GOAL OF THE EXERCISE: For every record that follows, transcribe the text exactly and leave any image out.

DATA LISTING:
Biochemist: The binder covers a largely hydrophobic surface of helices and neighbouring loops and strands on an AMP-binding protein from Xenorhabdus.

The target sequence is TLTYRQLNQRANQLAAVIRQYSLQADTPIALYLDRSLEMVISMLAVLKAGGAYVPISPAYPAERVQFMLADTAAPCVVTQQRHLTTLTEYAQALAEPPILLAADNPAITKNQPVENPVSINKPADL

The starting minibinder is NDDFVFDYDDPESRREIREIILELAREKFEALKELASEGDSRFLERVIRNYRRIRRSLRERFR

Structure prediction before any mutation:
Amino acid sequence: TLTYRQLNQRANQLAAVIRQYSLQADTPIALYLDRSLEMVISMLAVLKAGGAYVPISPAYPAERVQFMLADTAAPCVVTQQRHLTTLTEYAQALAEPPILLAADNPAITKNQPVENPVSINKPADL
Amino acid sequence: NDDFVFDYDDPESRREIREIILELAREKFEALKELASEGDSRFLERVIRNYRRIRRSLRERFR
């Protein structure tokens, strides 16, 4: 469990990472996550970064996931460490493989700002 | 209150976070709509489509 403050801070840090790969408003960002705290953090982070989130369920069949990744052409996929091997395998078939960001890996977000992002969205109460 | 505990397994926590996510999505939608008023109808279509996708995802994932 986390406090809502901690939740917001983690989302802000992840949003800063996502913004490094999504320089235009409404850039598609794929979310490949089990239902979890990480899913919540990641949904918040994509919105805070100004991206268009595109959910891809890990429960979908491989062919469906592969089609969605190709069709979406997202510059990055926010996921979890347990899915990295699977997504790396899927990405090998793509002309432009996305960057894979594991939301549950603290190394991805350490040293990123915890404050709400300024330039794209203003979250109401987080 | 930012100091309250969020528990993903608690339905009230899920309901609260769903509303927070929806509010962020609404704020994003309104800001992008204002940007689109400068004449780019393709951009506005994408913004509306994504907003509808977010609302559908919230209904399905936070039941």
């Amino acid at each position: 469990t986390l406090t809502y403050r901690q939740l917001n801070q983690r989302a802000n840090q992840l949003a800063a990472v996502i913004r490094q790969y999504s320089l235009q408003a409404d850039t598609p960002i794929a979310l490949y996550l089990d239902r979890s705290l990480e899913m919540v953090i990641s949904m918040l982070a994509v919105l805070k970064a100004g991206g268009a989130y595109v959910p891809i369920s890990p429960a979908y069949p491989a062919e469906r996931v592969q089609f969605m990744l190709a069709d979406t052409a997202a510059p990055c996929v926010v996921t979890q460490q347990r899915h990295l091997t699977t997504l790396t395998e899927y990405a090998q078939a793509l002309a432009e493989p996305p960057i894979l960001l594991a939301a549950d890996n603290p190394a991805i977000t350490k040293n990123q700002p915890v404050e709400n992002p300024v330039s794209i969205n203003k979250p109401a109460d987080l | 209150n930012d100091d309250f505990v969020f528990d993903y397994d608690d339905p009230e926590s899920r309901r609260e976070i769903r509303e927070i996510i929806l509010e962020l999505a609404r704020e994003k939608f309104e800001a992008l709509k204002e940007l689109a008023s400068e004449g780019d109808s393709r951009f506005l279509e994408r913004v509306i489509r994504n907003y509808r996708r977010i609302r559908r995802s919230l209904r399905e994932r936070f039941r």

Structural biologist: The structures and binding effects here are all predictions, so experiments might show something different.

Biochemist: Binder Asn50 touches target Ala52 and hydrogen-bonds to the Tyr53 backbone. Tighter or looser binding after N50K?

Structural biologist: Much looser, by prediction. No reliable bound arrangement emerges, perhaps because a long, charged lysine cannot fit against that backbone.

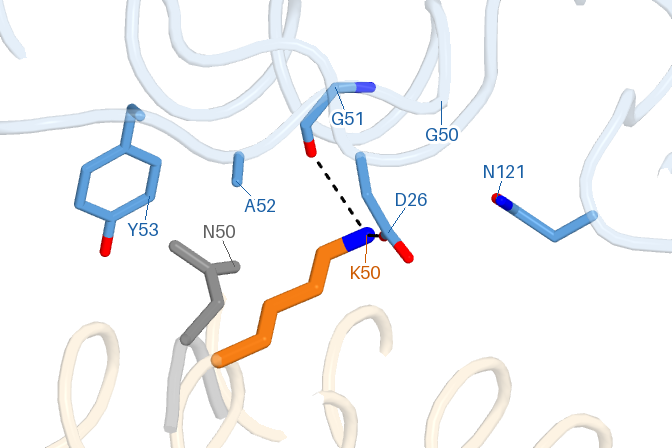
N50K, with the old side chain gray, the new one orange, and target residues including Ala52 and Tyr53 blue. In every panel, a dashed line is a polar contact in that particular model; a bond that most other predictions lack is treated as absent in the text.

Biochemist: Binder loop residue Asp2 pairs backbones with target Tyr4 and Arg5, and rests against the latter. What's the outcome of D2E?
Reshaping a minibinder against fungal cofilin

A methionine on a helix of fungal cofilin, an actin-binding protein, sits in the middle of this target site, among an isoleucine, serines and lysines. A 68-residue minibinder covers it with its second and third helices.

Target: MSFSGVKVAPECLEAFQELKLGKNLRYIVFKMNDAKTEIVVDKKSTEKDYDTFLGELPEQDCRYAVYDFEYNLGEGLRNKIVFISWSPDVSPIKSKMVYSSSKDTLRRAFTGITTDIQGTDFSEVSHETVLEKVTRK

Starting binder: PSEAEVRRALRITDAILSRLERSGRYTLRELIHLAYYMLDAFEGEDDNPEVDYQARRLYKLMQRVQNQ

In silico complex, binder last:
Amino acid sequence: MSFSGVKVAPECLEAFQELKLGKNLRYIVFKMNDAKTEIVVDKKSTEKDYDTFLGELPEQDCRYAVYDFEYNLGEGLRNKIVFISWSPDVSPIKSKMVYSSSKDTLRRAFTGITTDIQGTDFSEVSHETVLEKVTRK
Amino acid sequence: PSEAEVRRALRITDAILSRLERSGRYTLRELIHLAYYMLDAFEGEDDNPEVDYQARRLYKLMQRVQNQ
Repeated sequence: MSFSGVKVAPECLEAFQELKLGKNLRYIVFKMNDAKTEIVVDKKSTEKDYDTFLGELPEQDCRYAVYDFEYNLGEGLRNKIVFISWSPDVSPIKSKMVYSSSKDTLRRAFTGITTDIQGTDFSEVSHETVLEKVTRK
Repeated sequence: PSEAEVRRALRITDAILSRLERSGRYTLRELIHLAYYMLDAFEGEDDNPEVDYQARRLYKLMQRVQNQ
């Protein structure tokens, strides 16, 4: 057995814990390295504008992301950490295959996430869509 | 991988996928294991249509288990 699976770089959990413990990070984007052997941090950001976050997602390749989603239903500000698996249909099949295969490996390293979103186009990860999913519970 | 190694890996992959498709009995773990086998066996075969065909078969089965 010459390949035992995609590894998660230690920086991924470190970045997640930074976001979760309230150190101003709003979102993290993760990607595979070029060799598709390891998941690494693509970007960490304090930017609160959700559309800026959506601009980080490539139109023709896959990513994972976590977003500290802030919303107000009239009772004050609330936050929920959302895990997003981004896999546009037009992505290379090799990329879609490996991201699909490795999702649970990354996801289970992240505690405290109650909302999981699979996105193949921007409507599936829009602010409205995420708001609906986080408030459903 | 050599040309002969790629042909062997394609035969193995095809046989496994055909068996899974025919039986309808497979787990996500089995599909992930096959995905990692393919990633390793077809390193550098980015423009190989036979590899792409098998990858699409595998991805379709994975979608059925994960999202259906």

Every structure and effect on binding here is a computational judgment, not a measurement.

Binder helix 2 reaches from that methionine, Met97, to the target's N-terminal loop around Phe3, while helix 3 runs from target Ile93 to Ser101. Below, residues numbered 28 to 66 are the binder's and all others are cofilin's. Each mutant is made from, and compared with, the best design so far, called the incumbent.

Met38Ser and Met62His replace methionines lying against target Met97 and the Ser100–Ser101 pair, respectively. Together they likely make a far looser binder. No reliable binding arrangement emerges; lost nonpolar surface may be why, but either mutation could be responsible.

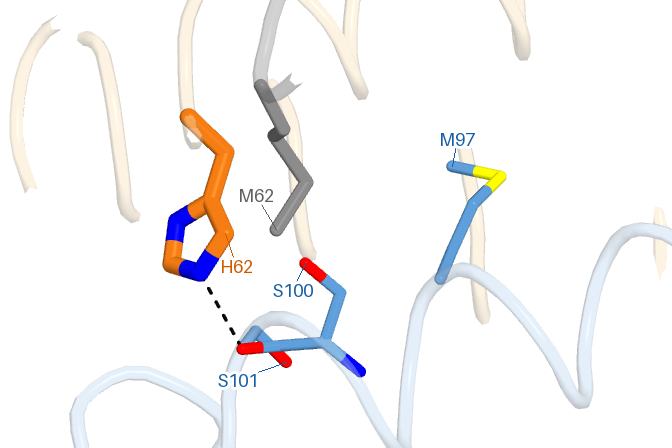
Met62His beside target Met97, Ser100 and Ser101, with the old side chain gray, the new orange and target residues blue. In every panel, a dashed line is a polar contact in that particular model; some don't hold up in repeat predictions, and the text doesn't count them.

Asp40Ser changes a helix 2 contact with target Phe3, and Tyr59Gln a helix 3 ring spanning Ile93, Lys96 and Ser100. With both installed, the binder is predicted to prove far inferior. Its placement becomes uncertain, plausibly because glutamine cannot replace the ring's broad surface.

SOLUTION:
Biochemist: The binder covers a largely hydrophobic surface of helices and neighbouring loops and strands on an AMP-binding protein from Xenorhabdus.

The target sequence is TLTYRQLNQRANQLAAVIRQYSLQADTPIALYLDRSLEMVISMLAVLKAGGAYVPISPAYPAERVQFMLADTAAPCVVTQQRHLTTLTEYAQALAEPPILLAADNPAITKNQPVENPVSINKPADL

The starting minibinder is NDDFVFDYDDPESRREIREIILELAREKFEALKELASEGDSRFLERVIRNYRRIRRSLRERFR

Structure prediction before any mutation:
Amino acid sequence: TLTYRQLNQRANQLAAVIRQYSLQADTPIALYLDRSLEMVISMLAVLKAGGAYVPISPAYPAERVQFMLADTAAPCVVTQQRHLTTLTEYAQALAEPPILLAADNPAITKNQPVENPVSINKPADL
Amino acid sequence: NDDFVFDYDDPESRREIREIILELAREKFEALKELASEGDSRFLERVIRNYRRIRRSLRERFR
């Protein structure tokens, strides 16, 4: 469990990472996550970064996931460490493989700002 | 209150976070709509489509 403050801070840090790969408003960002705290953090982070989130369920069949990744052409996929091997395998078939960001890996977000992002969205109460 | 505990397994926590996510999505939608008023109808279509996708995802994932 986390406090809502901690939740917001983690989302802000992840949003800063996502913004490094999504320089235009409404850039598609794929979310490949089990239902979890990480899913919540990641949904918040994509919105805070100004991206268009595109959910891809890990429960979908491989062919469906592969089609969605190709069709979406997202510059990055926010996921979890347990899915990295699977997504790396899927990405090998793509002309432009996305960057894979594991939301549950603290190394991805350490040293990123915890404050709400300024330039794209203003979250109401987080 | 930012100091309250969020528990993903608690339905009230899920309901609260769903509303927070929806509010962020609404704020994003309104800001992008204002940007689109400068004449780019393709951009506005994408913004509306994504907003509808977010609302559908919230209904399905936070039941």
């Amino acid at each position: 469990t986390l406090t809502y403050r901690q939740l917001n801070q983690r989302a802000n840090q992840l949003a800063a990472v996502i913004r490094q790969y999504s320089l235009q408003a409404d850039t598609p960002i794929a979310l490949y996550l089990d239902r979890s705290l990480e899913m919540v953090i990641s949904m918040l982070a994509v919105l805070k970064a100004g991206g268009a989130y595109v959910p891809i369920s890990p429960a979908y069949p491989a062919e469906r996931v592969q089609f969605m990744l190709a069709d979406t052409a997202a510059p990055c996929v926010v996921t979890q460490q347990r899915h990295l091997t699977t997504l790396t395998e899927y990405a090998q078939a793509l002309a432009e493989p996305p960057i894979l960001l594991a939301a549950d890996n603290p190394a991805i977000t350490k040293n990123q700002p915890v404050e709400n992002p300024v330039s794209i969205n203003k979250p109401a109460d987080l | 209150n930012d100091d309250f505990v969020f528990d993903y397994d608690d339905p009230e926590s899920r309901r609260e976070i769903r509303e927070i996510i929806l509010e962020l999505a609404r704020e994003k939608f309104e800001a992008l709509k204002e940007l689109a008023s400068e004449g780019d109808s393709r951009f506005l279509e994408r913004v509306i489509r994504n907003y509808r996708r977010i609302r559908r995802s919230l209904r399905e994932r936070f039941r």

Structural biologist: The structures and binding effects here are all predictions, so experiments might show something different.

Biochemist: Binder Asn50 touches target Ala52 and hydrogen-bonds to the Tyr53 backbone. Tighter or looser binding after N50K?

Structural biologist: Much looser, by prediction. No reliable bound arrangement emerges, perhaps because a long, charged lysine cannot fit against that backbone.

N50K, with the old side chain gray, the new one orange, and target residues including Ala52 and Tyr53 blue. In every panel, a dashed line is a polar contact in that particular model; a bond that most other predictions lack is treated as absent in the text.

Biochemist: Binder loop residue Asp2 pairs backbones with target Tyr4 and Arg5, and rests against the latter. What's the outcome of D2E?
Reshaping a minibinder against fungal cofilin

A methionine on a helix of fungal cofilin, an actin-binding protein, sits in the middle of this target site, among an isoleucine, serines and lysines. A 68-residue minibinder covers it with its second and third helices.

Target: MSFSGVKVAPECLEAFQELKLGKNLRYIVFKMNDAKTEIVVDKKSTEKDYDTFLGELPEQDCRYAVYDFEYNLGEGLRNKIVFISWSPDVSPIKSKMVYSSSKDTLRRAFTGITTDIQGTDFSEVSHETVLEKVTRK

Starting binder: PSEAEVRRALRITDAILSRLERSGRYTLRELIHLAYYMLDAFEGEDDNPEVDYQARRLYKLMQRVQNQ

In silico complex, binder last:
Amino acid sequence: MSFSGVKVAPECLEAFQELKLGKNLRYIVFKMNDAKTEIVVDKKSTEKDYDTFLGELPEQDCRYAVYDFEYNLGEGLRNKIVFISWSPDVSPIKSKMVYSSSKDTLRRAFTGITTDIQGTDFSEVSHETVLEKVTRK
Amino acid sequence: PSEAEVRRALRITDAILSRLERSGRYTLRELIHLAYYMLDAFEGEDDNPEVDYQARRLYKLMQRVQNQ
Repeated sequence: MSFSGVKVAPECLEAFQELKLGKNLRYIVFKMNDAKTEIVVDKKSTEKDYDTFLGELPEQDCRYAVYDFEYNLGEGLRNKIVFISWSPDVSPIKSKMVYSSSKDTLRRAFTGITTDIQGTDFSEVSHETVLEKVTRK
Repeated sequence: PSEAEVRRALRITDAILSRLERSGRYTLRELIHLAYYMLDAFEGEDDNPEVDYQARRLYKLMQRVQNQ
């Protein structure tokens, strides 16, 4: 057995814990390295504008992301950490295959996430869509 | 991988996928294991249509288990 699976770089959990413990990070984007052997941090950001976050997602390749989603239903500000698996249909099949295969490996390293979103186009990860999913519970 | 190694890996992959498709009995773990086998066996075969065909078969089965 010459390949035992995609590894998660230690920086991924470190970045997640930074976001979760309230150190101003709003979102993290993760990607595979070029060799598709390891998941690494693509970007960490304090930017609160959700559309800026959506601009980080490539139109023709896959990513994972976590977003500290802030919303107000009239009772004050609330936050929920959302895990997003981004896999546009037009992505290379090799990329879609490996991201699909490795999702649970990354996801289970992240505690405290109650909302999981699979996105193949921007409507599936829009602010409205995420708001609906986080408030459903 | 050599040309002969790629042909062997394609035969193995095809046989496994055909068996899974025919039986309808497979787990996500089995599909992930096959995905990692393919990633390793077809390193550098980015423009190989036979590899792409098998990858699409595998991805379709994975979608059925994960999202259906």

Every structure and effect on binding here is a computational judgment, not a measurement.

Binder helix 2 reaches from that methionine, Met97, to the target's N-terminal loop around Phe3, while helix 3 runs from target Ile93 to Ser101. Below, residues numbered 28 to 66 are the binder's and all others are cofilin's. Each mutant is made from, and compared with, the best design so far, called the incumbent.

Met38Ser and Met62His replace methionines lying against target Met97 and the Ser100–Ser101 pair, respectively. Together they likely make a far looser binder. No reliable binding arrangement emerges; lost nonpolar surface may be why, but either mutation could be responsible.

Met62His beside target Met97, Ser100 and Ser101, with the old side chain gray, the new orange and target residues blue. In every panel, a dashed line is a polar contact in that particular model; some don't hold up in repeat predictions, and the text doesn't count them.

Asp40Ser changes a helix 2 contact with target Phe3, and Tyr59Gln a helix 3 ring spanning Ile93, Lys96 and Ser100. With both installed, the binder is predicted to prove far inferior. Its placement becomes uncertain, plausibly because glutamine cannot replace the ring's broad surface.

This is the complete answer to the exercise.